:: Problem to work on ::
Return every line from the one with "## Trial 5: I19V and E29G" through the one with "## Trial 6: R83F and R94K", inclusive, exactly as it appears below.

-------------------------

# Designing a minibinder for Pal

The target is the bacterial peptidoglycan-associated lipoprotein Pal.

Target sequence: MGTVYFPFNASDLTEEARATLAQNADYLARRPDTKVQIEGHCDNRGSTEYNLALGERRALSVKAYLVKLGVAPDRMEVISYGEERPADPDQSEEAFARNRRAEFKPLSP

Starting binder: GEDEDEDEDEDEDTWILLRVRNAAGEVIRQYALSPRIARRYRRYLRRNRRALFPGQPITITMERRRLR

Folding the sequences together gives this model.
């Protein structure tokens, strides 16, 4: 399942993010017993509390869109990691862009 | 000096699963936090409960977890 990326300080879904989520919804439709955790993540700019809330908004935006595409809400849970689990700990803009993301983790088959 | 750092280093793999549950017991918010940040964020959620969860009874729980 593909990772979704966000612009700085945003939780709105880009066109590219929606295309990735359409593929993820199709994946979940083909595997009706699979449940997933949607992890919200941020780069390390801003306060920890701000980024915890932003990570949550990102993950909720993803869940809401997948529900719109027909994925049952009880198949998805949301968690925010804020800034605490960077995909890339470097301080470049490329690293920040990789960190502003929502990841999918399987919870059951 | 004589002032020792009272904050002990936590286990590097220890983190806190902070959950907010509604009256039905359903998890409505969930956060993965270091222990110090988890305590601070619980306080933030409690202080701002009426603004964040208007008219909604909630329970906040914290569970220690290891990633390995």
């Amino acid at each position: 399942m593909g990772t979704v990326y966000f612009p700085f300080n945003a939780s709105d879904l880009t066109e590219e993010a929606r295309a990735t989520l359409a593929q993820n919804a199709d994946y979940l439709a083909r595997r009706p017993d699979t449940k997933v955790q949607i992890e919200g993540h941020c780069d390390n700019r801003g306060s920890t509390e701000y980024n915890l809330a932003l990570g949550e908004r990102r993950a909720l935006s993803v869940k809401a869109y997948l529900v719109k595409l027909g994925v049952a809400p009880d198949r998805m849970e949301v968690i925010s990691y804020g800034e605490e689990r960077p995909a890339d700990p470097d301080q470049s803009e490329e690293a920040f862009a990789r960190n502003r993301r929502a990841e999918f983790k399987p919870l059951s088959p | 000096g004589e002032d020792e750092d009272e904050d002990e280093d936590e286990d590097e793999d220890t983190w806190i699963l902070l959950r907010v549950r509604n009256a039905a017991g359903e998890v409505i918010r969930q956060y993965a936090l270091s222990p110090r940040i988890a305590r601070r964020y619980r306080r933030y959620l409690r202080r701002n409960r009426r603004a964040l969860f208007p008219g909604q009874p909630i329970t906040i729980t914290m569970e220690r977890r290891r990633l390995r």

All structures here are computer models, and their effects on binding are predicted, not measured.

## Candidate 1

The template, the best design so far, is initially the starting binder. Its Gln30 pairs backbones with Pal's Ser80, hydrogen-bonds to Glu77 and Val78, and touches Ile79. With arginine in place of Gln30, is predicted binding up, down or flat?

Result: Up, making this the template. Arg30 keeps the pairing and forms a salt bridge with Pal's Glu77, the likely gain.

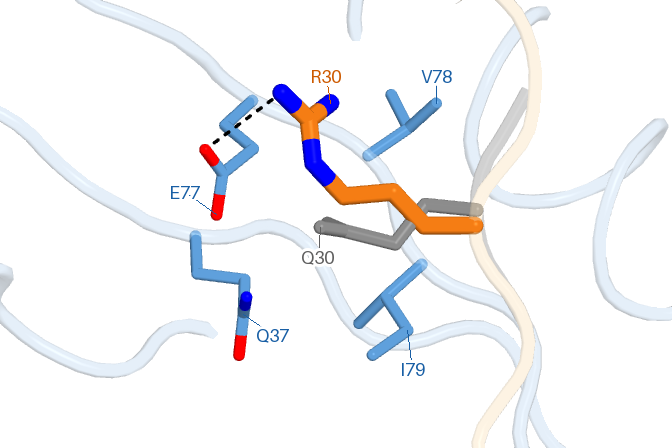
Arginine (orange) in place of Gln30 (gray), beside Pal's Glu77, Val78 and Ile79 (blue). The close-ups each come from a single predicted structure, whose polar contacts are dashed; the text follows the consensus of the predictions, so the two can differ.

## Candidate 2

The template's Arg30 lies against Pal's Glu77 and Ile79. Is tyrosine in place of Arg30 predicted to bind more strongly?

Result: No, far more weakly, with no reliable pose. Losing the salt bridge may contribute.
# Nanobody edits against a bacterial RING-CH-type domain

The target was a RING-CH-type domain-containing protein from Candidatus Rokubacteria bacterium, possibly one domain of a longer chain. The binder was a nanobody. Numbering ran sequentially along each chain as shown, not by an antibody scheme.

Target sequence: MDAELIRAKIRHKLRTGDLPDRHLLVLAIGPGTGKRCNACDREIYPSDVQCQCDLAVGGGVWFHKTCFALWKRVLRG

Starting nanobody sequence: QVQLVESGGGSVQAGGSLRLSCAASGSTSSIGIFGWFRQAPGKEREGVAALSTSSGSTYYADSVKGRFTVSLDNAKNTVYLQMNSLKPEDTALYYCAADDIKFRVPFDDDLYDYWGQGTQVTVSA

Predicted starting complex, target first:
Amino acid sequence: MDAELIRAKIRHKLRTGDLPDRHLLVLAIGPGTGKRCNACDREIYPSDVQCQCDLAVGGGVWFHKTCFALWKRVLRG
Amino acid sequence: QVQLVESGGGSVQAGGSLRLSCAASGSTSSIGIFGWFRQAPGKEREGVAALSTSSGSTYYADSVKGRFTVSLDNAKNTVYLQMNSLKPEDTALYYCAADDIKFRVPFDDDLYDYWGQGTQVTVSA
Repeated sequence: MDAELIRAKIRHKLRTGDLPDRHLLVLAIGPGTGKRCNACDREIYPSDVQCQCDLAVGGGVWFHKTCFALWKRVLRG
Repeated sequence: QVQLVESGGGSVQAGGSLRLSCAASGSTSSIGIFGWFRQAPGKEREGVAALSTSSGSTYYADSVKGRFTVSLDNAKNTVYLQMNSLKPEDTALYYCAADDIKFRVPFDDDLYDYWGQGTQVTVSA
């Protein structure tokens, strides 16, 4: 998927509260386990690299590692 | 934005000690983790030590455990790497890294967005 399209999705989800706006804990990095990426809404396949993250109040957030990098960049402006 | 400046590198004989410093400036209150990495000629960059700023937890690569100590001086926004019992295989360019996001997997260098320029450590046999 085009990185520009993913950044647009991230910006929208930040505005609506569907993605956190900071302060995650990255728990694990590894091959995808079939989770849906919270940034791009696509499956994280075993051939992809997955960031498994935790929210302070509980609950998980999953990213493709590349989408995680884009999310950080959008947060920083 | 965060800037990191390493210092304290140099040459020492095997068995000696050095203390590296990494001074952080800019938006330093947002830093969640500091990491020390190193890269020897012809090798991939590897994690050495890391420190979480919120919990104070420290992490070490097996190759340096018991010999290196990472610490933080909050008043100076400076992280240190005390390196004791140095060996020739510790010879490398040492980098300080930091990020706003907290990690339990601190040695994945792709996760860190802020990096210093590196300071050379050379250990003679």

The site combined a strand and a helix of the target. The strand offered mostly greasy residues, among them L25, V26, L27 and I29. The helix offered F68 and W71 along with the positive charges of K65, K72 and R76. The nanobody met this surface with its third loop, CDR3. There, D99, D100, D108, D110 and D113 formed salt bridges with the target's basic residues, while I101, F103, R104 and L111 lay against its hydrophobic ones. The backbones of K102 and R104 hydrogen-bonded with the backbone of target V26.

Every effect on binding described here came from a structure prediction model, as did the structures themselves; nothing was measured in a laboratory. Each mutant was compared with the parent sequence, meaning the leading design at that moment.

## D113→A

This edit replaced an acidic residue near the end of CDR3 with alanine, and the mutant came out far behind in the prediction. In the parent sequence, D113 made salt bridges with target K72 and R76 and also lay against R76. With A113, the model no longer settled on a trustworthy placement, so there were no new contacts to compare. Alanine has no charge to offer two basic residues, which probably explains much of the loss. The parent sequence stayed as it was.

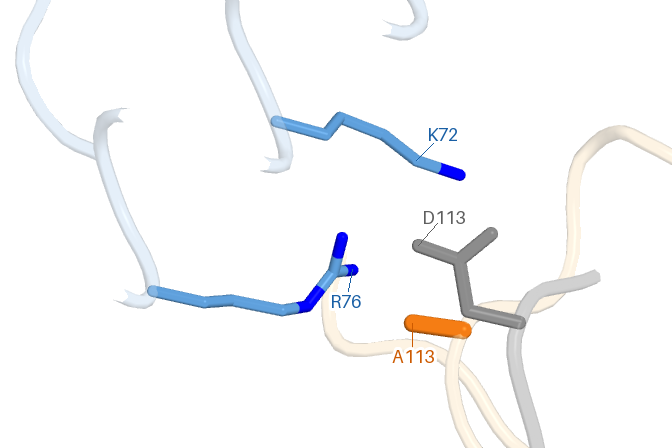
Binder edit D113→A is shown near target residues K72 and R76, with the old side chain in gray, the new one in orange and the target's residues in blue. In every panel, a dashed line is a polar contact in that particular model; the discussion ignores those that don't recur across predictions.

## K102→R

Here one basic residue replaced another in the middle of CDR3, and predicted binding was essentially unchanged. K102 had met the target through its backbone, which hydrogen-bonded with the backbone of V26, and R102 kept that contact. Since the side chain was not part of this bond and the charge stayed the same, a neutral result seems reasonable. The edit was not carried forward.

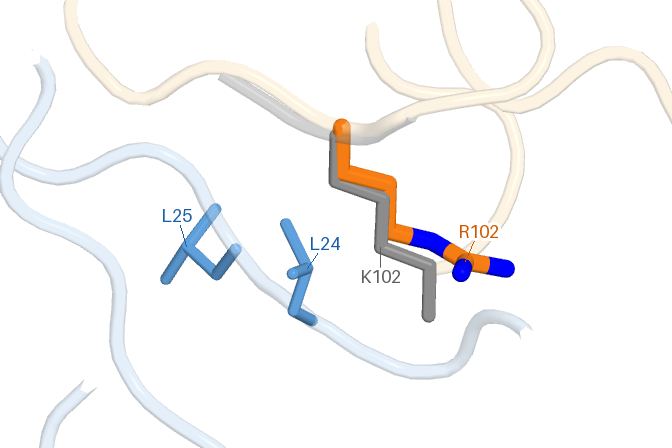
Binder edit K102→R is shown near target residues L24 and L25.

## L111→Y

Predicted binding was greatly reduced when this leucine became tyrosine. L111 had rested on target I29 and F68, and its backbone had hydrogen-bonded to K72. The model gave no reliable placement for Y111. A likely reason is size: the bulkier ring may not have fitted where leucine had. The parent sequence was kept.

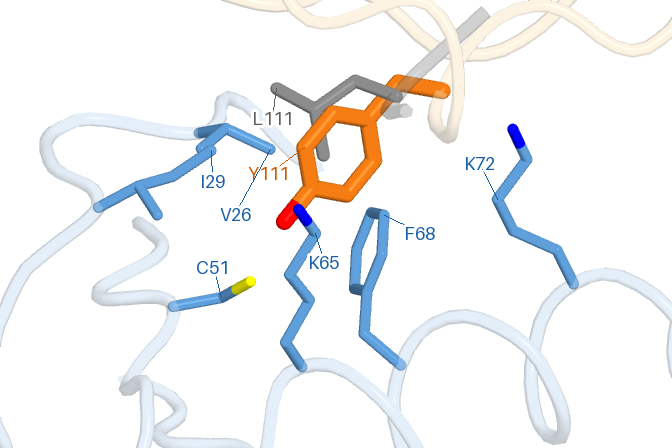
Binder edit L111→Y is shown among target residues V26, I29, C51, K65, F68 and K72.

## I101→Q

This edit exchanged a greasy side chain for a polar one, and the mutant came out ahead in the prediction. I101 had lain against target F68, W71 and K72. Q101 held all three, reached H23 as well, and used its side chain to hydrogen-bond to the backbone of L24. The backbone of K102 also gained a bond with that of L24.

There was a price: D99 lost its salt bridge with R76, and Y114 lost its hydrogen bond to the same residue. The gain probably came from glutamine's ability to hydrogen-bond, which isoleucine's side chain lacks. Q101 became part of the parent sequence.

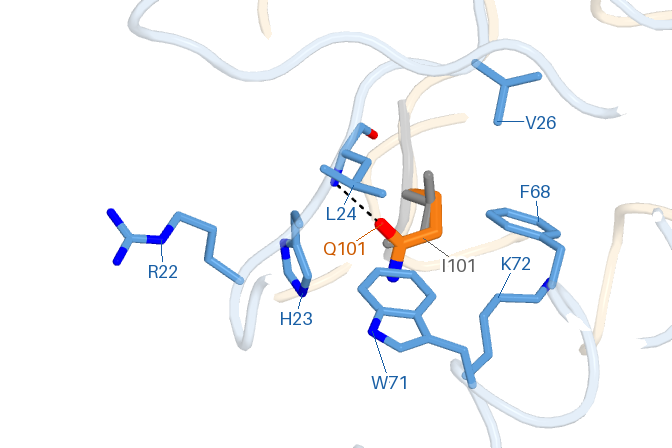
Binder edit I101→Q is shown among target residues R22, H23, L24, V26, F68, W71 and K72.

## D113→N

-------------------------

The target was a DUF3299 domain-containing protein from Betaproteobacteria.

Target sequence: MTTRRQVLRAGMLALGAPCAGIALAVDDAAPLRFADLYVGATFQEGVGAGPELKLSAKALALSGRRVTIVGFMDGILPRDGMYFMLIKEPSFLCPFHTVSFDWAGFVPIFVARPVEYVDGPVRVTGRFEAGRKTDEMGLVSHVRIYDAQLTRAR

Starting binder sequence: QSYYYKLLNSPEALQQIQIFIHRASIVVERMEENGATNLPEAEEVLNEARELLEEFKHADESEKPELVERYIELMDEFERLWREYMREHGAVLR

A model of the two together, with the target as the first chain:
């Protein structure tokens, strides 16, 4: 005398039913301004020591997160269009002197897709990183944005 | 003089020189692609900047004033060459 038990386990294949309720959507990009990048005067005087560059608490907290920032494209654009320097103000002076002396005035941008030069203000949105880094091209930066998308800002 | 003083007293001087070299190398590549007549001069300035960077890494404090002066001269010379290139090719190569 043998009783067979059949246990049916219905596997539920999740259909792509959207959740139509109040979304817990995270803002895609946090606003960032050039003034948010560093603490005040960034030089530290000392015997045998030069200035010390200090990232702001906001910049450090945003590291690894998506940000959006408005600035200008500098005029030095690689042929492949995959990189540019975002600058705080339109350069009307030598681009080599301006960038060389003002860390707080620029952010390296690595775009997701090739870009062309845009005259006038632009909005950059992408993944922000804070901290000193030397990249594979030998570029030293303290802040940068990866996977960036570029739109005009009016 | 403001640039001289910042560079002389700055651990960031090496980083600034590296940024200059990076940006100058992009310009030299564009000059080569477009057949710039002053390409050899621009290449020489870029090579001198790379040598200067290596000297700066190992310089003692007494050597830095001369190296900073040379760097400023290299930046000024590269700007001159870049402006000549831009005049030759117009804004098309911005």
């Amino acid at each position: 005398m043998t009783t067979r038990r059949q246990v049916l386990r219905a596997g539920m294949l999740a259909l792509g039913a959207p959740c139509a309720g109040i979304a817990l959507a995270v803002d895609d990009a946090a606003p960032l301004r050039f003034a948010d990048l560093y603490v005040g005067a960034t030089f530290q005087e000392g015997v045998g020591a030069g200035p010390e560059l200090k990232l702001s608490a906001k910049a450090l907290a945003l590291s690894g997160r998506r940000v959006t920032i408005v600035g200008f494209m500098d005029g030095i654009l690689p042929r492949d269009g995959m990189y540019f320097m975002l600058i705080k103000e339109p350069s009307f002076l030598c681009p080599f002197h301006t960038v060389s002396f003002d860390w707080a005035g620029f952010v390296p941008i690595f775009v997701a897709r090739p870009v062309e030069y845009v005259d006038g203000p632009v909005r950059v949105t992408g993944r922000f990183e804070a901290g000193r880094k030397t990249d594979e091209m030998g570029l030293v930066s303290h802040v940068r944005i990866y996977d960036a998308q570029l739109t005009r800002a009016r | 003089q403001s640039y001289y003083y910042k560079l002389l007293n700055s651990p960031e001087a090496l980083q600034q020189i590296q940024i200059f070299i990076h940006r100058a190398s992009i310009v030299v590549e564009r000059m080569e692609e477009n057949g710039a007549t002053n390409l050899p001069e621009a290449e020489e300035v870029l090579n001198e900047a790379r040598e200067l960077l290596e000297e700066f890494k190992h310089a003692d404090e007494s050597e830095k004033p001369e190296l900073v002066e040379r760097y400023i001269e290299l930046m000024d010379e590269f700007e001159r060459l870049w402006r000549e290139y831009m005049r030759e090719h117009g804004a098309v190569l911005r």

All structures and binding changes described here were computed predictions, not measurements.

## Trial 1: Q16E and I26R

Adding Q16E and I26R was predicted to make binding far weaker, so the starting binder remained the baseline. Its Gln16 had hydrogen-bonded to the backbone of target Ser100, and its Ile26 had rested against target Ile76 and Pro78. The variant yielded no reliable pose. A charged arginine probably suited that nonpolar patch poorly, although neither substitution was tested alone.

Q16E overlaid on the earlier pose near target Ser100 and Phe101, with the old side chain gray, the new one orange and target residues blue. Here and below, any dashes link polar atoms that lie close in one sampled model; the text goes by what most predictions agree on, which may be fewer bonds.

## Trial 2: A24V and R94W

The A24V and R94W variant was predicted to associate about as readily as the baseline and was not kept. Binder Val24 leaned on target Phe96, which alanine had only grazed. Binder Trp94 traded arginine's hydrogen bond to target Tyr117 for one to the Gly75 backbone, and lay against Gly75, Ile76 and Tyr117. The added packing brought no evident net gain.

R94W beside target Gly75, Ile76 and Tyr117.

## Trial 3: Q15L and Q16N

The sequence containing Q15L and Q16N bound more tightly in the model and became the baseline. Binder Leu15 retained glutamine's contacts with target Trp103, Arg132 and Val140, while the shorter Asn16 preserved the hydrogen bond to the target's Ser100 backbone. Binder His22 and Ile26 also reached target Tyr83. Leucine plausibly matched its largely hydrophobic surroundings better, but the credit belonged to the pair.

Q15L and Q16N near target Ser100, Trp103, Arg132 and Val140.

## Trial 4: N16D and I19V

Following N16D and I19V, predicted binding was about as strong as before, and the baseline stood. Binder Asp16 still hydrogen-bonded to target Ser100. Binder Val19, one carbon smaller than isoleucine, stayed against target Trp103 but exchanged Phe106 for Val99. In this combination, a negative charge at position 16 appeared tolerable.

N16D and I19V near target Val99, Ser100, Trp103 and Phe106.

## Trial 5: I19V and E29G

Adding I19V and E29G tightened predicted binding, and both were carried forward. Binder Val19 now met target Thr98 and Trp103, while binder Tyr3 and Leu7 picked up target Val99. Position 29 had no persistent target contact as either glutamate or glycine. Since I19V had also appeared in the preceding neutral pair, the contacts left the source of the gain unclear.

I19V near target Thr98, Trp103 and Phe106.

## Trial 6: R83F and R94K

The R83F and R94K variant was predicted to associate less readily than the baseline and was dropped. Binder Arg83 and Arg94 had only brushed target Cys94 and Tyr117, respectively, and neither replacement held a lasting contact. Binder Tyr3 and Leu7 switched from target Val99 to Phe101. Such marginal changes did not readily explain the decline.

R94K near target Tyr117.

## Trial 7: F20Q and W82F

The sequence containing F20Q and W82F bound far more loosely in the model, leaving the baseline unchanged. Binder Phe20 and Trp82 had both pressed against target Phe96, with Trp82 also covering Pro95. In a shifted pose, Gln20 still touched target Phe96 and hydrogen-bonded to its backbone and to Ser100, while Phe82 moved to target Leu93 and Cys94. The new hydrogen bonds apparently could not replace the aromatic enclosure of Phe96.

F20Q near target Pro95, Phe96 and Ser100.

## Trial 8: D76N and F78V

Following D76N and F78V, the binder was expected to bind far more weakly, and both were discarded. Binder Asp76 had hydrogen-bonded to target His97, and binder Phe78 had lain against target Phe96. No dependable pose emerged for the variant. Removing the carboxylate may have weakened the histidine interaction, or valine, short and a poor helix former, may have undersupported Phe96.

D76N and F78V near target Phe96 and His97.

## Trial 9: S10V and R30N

-------------------------

:: Expected output ::
## Trial 5: I19V and E29G

Adding I19V and E29G tightened predicted binding, and both were carried forward. Binder Val19 now met target Thr98 and Trp103, while binder Tyr3 and Leu7 picked up target Val99. Position 29 had no persistent target contact as either glutamate or glycine. Since I19V had also appeared in the preceding neutral pair, the contacts left the source of the gain unclear.

I19V near target Thr98, Trp103 and Phe106.

## Trial 6: R83F and R94K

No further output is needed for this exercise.